Ancak genel kanının aksine; yeni suçların işlenmesinin önlenebilmesi için gerekli olan cezaların ağır olması değil kaçınılmaz olmasıdır. Oysa Türkiye’de neredeyse hiç kimse cezaların, özellikle de hapis cezasının kaçınılmaz olduğunu düşünmemektedir. Bu nedenle de suç işleme noktasında korku duyulmamakta tam aksine “nasıl olsa cezalandırılmam” bakış açısı ile suç oluşturan eylemler yaygınlaşmaktadır.

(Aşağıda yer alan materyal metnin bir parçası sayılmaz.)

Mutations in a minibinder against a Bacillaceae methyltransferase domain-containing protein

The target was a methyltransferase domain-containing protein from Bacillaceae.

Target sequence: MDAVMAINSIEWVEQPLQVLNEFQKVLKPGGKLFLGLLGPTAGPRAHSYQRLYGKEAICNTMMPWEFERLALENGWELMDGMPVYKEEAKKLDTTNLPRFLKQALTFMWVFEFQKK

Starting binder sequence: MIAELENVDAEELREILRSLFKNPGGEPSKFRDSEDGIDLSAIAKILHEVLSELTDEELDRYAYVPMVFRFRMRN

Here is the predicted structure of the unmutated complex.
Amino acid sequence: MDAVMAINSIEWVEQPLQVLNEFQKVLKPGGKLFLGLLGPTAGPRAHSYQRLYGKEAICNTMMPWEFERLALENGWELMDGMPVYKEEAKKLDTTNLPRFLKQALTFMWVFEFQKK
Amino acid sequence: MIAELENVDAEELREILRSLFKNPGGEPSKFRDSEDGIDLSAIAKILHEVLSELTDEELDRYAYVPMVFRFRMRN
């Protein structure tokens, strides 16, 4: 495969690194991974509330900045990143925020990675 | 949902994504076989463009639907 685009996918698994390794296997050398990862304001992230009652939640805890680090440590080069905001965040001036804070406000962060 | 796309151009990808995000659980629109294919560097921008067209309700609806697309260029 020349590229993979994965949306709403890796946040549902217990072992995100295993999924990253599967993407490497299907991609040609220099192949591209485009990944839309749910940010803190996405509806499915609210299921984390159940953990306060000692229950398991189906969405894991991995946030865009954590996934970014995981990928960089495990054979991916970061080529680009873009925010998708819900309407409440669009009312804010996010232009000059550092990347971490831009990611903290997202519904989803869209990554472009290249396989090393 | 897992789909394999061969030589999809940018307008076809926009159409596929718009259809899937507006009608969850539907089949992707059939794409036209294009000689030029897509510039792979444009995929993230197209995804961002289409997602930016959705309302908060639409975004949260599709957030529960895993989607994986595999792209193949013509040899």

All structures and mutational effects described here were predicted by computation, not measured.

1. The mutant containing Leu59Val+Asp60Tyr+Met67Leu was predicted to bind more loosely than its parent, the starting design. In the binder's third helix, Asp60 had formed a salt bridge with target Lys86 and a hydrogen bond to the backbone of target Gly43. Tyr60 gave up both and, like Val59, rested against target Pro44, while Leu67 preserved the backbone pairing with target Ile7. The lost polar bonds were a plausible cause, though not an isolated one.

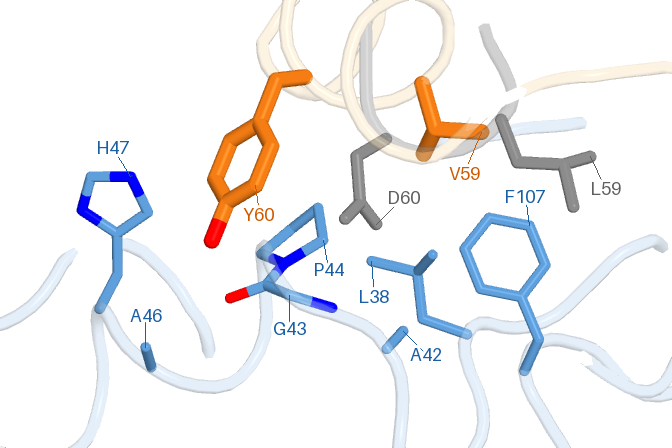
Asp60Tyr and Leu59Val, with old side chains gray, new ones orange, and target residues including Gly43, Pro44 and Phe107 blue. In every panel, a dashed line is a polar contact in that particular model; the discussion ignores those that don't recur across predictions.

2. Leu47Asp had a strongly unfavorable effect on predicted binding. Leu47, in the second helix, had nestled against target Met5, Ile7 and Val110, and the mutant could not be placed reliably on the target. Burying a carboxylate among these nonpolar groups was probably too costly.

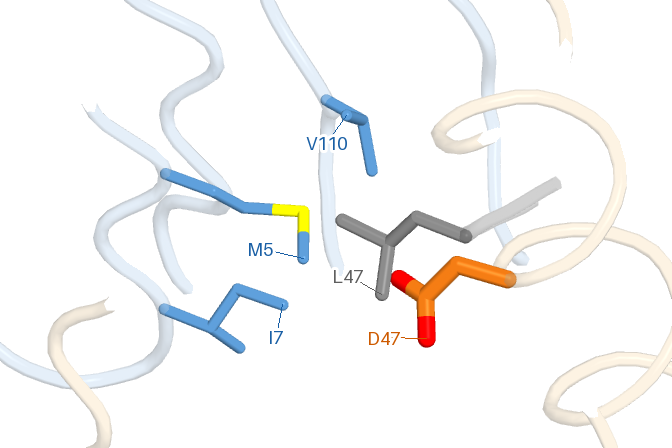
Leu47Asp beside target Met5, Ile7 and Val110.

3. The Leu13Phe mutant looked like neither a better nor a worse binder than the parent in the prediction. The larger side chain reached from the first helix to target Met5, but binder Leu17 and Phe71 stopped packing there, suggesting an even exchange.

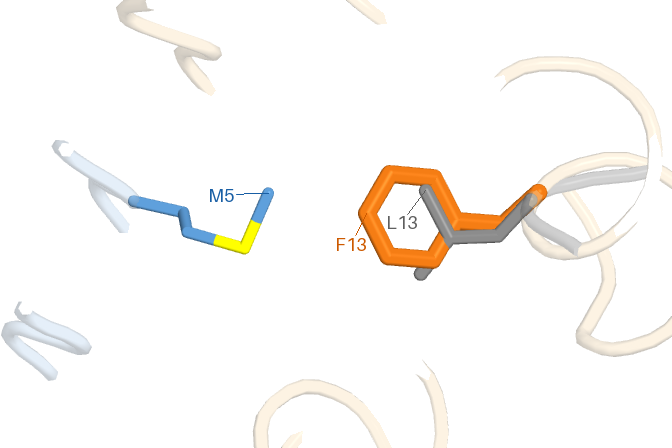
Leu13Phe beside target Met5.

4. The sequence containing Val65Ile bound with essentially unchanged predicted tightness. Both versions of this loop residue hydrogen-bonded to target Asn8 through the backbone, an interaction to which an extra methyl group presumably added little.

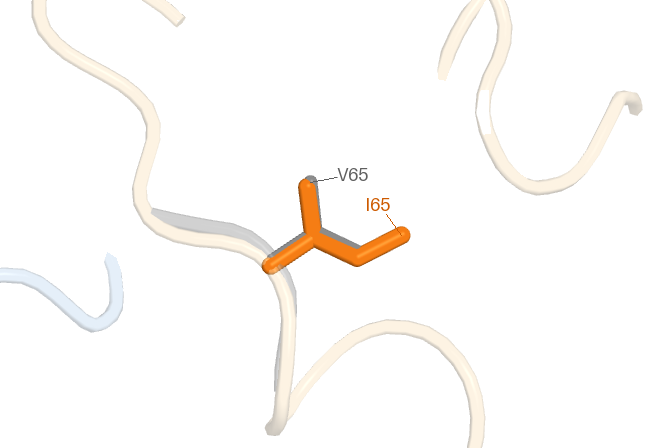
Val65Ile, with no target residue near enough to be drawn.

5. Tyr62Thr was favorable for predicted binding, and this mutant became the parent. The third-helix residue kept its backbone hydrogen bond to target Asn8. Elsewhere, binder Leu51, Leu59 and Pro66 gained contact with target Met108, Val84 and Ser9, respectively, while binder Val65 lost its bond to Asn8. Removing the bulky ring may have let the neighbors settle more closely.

Son yıllarda AKP, Anayasa uyarınca gerekli olan çoğunluğa ulaşamadığından, genel veya özel af yerine infaz kanunda yapılan değişikliklerle zımni af çıkartma yoluna gitmektedir. Bu durum cezaların kaçınılmazlığına olan inancı ortadan kaldırmaktadır. Üstelik anılan düzenlemeler aslında infaz indirimi dışında bırakıldığı belirtilen suçlardan hükümlü olanların da tahliye olmasına olanak sağlamıştır.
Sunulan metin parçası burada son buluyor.